Just for the record: The problem with VASP seems to be that one should not use the RMM-DIIS algorithm for energy minimization (IALGO=48 or ALGO=Fast) when calculating the electron density and Hartree potential of free standing molecules in an external homogeneous electric field. Especially not if only one electronic self-consistency cycle is to be performed with definite atom positions, without geometry optimization. Instead, blocked-Davidson iteration scheme (IALGO=38, ALGO=Normal) should be used. The latter (blocked-Davidson iteration) algorithm is the default in newer versions of VASP (since VASP 4.6) anyway, so it's not a big deal. The problem was that I was used to explicitly specifying IALGO=48 in my INCAR because that algorithm tends to be faster, as its other name (ALGO=Fast) suggests. With IALGO=48, dipole compensation along the z axis on (LDIPOL=.TRUE., IDIPOL=3) , non-zero external field (EFIELD=-0.1, typically) and no relaxation of atom positions (IBRION=-1), the induced dipole turns out to be unstable; you can get almost anything depending on who knows what details of initial conditions.
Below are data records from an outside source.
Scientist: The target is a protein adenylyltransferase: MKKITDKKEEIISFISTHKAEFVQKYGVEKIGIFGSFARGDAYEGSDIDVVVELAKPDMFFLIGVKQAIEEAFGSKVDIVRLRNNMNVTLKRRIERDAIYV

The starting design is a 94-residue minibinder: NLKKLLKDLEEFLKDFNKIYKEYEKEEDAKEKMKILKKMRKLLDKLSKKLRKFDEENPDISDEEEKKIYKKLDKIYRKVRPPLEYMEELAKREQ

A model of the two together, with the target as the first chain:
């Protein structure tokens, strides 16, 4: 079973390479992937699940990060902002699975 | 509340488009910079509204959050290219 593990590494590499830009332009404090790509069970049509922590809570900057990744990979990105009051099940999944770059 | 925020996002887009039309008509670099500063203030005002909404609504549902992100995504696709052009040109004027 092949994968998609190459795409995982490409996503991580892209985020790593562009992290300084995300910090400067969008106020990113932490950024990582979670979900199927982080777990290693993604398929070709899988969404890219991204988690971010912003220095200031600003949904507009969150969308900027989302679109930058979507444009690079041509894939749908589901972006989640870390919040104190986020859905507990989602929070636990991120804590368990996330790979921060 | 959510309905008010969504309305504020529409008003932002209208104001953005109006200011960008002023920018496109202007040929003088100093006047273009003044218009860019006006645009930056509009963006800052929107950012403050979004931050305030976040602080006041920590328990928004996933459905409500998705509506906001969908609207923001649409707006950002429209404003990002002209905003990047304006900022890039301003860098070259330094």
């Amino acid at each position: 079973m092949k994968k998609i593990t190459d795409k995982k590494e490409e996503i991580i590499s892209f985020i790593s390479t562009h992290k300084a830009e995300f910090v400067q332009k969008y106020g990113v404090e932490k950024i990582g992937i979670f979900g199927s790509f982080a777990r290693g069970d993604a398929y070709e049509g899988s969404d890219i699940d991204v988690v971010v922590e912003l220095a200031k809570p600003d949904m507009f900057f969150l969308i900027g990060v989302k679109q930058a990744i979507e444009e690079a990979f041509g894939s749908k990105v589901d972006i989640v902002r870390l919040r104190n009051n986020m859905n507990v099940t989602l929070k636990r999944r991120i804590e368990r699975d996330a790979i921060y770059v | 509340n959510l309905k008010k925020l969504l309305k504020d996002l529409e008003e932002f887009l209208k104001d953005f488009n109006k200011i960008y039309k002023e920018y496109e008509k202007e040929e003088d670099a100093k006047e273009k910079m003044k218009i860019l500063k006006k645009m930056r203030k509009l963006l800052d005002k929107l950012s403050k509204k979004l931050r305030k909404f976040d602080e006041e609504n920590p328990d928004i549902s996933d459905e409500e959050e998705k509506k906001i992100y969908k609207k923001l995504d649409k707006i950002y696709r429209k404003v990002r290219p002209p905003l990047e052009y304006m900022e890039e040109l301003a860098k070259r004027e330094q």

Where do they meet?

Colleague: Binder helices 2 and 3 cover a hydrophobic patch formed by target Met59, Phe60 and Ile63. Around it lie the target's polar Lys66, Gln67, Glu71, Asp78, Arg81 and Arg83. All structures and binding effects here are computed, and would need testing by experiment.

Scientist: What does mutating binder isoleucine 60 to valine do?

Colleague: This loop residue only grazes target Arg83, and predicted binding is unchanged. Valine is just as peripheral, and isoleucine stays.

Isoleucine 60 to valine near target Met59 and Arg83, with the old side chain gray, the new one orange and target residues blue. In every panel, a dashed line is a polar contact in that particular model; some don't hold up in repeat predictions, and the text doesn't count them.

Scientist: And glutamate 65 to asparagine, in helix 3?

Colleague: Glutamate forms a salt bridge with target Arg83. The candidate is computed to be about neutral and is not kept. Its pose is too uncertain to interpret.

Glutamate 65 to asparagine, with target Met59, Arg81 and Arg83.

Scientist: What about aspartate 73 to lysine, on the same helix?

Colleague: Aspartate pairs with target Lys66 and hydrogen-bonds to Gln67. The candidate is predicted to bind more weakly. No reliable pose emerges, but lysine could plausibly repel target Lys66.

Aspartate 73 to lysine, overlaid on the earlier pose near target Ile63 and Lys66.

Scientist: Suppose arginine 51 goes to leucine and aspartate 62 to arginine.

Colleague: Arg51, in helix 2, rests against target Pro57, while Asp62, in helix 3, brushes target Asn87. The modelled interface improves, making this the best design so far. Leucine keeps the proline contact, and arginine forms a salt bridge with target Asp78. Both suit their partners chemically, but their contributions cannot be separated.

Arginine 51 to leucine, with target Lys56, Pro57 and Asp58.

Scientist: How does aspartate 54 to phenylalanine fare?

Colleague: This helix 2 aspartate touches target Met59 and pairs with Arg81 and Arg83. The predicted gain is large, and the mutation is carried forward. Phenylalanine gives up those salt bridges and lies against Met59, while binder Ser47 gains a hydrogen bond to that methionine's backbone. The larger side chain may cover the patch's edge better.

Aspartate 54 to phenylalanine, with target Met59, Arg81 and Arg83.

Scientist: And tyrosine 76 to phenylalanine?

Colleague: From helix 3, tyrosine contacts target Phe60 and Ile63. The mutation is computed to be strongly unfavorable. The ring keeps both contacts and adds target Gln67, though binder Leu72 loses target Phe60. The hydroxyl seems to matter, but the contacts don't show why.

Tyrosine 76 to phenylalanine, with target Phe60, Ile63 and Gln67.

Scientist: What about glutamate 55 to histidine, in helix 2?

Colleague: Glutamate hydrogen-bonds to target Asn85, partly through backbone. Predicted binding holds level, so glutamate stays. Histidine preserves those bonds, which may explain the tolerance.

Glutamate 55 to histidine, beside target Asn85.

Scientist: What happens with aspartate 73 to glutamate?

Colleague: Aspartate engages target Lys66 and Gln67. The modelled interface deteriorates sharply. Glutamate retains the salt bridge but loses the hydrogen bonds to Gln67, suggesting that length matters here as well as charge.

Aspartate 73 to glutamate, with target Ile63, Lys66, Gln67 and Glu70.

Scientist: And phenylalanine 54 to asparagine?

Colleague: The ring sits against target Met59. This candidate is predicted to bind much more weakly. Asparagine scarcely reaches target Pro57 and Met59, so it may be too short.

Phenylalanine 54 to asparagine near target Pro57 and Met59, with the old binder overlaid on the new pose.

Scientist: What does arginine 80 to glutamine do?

The problem is not documented anywhere as far as I know so I have just learnt about the necessity of using the default algorithm for electron minimization the hard way.

The bad new is that I have also used IALGO=48 for the simulation of KPFM of the FFPB molecule in our paper. The good news is that I was lucky, it did not cause any substantial problem for that particular molecule (in contrast to this CH3Br). I have checked that the LCPD images obtained with ALGO=Normal are virtually the same as those obtained with IALGO=48 in the case of FFPB.